Here’s what I think is going on:
- Our brains are partly on autopilot when we’re browsing social media, and scrutinizing images takes extra mental labor. There’s a great blog post I read a while back that pointed out that GPT-3-generated text already passes the Turing Test for users who are skimming the text and not closely paying attention. I believe something similar is taking place here, where we go through image galleries at a rate of one every couple of seconds, and it’s actually hard to detect the subtle signs of deepfakery in a couple of seconds even if you are paying close attention.
- It’s likely that with a harder version of the Turing Test, in which real and fake images of the same content are presented side by side and people are told that one of them is fake, it would be much easier to detect the fake images.
- A Facebook post shared among friends is a high-trust low-stakes environment, so people aren’t in a headspace to scrutinize the images. If you look closely at some of the DALL-E images, you can see some obvious telltale signs of fakery. There are scuba hoses to nowhere in the fake diver photo, and the fins sort of blur together. (I did instruct the algorithm to use pink fins to match the ones Helen wears in real life, and I was pleased it executed well on that.)
- As one Facebook commenter pointed out, undersea environments are alien enough that most people don’t have good subconscious priors for detecting fakery. That said, there were plenty of avid scuba divers who were fooled.

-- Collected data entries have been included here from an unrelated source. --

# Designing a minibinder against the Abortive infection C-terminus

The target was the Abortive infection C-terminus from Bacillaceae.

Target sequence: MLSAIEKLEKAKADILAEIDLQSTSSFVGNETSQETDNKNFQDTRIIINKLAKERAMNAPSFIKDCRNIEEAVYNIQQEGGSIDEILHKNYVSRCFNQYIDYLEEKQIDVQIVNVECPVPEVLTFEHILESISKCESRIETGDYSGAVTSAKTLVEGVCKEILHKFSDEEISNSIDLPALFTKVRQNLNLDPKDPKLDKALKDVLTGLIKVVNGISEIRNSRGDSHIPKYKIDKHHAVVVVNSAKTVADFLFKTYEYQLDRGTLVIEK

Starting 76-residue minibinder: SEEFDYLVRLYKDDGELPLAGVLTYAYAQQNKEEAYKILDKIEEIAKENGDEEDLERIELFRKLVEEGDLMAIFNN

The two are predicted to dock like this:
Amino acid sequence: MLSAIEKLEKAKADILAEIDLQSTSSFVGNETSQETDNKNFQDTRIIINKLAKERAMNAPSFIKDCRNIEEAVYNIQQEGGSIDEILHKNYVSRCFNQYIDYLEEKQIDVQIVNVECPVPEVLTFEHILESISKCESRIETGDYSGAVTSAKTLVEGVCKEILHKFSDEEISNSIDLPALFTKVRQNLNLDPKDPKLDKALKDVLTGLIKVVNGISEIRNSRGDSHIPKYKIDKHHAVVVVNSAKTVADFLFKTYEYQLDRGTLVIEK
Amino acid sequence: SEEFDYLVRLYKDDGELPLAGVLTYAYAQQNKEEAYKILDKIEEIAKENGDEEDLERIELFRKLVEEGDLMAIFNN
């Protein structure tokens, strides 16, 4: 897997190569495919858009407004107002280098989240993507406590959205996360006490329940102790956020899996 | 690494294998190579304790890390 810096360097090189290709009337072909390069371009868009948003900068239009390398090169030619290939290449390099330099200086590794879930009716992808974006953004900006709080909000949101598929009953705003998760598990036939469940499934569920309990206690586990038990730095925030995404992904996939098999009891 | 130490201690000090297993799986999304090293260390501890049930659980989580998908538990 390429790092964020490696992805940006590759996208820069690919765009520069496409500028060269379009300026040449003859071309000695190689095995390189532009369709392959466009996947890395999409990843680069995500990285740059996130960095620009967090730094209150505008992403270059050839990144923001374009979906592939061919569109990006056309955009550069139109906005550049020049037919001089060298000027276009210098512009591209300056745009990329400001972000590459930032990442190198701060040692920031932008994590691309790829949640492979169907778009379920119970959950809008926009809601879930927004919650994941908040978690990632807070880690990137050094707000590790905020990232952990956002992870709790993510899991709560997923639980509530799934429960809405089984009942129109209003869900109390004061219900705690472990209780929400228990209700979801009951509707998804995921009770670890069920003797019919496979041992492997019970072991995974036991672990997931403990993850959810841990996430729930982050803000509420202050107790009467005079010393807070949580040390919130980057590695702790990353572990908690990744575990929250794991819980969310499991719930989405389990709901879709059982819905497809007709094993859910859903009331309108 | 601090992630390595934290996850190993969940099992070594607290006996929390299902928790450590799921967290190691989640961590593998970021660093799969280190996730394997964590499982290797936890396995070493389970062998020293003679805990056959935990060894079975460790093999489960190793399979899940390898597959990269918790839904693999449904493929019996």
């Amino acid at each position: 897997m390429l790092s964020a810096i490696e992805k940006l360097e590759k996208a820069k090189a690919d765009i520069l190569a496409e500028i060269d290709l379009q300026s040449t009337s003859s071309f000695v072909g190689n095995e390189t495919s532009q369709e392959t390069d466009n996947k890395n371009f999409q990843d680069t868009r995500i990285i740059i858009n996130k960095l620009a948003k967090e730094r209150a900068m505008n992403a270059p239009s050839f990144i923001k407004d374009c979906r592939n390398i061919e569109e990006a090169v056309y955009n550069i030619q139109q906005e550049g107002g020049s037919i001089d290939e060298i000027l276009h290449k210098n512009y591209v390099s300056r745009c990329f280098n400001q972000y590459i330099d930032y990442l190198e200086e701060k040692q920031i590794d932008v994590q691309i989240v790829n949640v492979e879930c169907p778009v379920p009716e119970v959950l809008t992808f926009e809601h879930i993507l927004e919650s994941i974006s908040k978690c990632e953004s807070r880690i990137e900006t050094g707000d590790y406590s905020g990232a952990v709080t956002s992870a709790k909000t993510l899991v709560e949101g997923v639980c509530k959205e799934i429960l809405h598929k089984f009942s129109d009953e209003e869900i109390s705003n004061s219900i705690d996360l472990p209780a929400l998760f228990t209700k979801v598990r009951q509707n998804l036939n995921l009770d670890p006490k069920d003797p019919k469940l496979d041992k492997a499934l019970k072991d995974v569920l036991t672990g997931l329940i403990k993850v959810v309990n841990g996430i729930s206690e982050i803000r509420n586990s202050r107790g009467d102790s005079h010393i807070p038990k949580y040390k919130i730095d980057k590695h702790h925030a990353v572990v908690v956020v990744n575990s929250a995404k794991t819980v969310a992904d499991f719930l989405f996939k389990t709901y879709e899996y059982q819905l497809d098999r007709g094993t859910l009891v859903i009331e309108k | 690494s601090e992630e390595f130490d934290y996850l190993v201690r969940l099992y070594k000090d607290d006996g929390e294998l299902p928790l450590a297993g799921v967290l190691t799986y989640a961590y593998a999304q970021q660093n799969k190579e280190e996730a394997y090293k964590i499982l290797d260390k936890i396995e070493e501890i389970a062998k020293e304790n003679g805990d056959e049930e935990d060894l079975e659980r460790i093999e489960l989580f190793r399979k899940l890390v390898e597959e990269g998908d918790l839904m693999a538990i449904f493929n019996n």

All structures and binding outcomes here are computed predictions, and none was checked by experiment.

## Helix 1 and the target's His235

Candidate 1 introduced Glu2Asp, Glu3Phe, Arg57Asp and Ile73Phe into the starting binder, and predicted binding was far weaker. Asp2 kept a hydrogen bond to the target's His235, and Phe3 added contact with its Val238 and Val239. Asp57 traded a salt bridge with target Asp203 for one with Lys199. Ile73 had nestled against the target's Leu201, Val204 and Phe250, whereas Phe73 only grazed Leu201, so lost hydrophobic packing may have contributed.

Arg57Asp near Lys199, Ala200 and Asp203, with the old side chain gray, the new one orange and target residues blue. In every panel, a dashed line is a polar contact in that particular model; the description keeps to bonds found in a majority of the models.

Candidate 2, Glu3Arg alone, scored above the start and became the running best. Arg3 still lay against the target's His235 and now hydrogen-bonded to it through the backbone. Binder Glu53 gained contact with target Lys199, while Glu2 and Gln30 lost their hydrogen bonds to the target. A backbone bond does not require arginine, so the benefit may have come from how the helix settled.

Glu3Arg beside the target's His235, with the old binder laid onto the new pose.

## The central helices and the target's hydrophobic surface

- We’re not yet well-tuned enough at detecting deepfakes, but this will come with time. I recall watching The Fifth Element (1997) in the theater as a kid and being wowed by the Future Manhattan CGI, but now it just looks like something a college student would do in an Intro to Computer Animation course. The difference is that our brains are now trained to detect the telltale signs of computer animation. However, deepfakes will get better over time, just as computer animation did.
- All that being said, DALL-E 2 is really good, good enough that it could produce useable stock images for a range of applications. It still struggles with faces, as well as complex scenes where the prompt has several adjectives attached to several nouns, but it can produce photorealistic imagery or stylized art that’s usable much of the time given some human curation. It seems that these networks are doing a variant of “guessing the teacher’s password” instead of truly understanding what they’re drawing, and over time these failures could be addressed through greater use of 3D training data so the networks start to learn the real shape and functional connectivity of objects instead of just what a range of 2D views of them look like.

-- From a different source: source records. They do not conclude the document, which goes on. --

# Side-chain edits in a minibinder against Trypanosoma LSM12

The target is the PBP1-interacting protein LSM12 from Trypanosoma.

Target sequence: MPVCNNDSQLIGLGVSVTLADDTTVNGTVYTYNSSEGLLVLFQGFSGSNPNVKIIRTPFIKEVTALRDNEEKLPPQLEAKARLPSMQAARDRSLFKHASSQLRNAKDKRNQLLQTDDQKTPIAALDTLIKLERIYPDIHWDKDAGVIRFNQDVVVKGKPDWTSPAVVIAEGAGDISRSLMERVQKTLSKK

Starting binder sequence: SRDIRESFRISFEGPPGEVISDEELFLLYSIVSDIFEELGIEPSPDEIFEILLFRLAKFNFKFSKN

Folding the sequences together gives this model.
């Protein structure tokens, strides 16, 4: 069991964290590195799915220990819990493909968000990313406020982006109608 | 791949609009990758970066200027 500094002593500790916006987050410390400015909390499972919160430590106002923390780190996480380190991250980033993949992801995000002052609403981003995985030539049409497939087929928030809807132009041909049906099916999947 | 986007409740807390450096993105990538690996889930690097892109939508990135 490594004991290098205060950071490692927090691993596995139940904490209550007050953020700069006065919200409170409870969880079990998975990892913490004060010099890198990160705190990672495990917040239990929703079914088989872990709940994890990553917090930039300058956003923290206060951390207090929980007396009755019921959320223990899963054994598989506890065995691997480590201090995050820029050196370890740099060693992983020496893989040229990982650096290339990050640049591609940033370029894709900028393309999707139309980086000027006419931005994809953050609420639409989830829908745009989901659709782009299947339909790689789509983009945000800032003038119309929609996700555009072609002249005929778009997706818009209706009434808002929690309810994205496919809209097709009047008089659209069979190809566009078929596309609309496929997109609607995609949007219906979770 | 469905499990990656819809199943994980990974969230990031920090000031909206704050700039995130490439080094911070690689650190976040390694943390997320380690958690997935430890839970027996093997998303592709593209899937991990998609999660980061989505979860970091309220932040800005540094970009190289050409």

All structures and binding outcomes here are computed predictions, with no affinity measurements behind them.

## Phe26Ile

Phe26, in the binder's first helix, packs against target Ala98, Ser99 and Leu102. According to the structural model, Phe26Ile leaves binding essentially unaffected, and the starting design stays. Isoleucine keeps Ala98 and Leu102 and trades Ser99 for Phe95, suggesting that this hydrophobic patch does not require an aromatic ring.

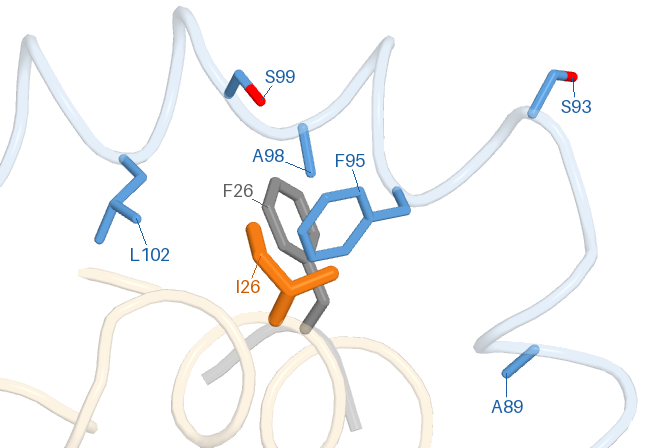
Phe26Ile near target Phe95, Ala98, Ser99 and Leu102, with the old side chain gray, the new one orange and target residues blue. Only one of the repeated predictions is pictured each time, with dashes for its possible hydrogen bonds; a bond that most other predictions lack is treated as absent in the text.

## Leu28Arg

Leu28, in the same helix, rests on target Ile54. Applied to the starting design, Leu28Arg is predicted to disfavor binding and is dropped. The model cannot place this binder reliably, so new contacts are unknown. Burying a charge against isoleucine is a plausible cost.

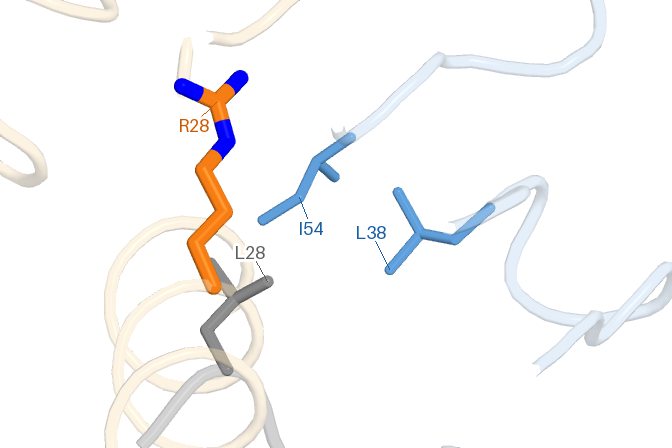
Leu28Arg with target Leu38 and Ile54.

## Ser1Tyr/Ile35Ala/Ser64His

While I am concerned about the effect of deepfakes on, say, politics, the last few years in America have proven that you don’t need deepfakes to deceive people; all you need is a bald-faced lie that people want to believe, and if you repeat it enough you can convince millions of people of your lie despite overwhelming logic and evidence to the contrary.
Meanwhile, the frontier for expanding people’s visual creative abilities is wide open, and I’m excited to see what the next few years will bring. I think generative image systems won’t obsolete artists any more than Photoshop did; they’re simply another tool for amplifying the connection between imagination and a physical manifestation of it, and imagination is still the scarce commodity that good artists possess.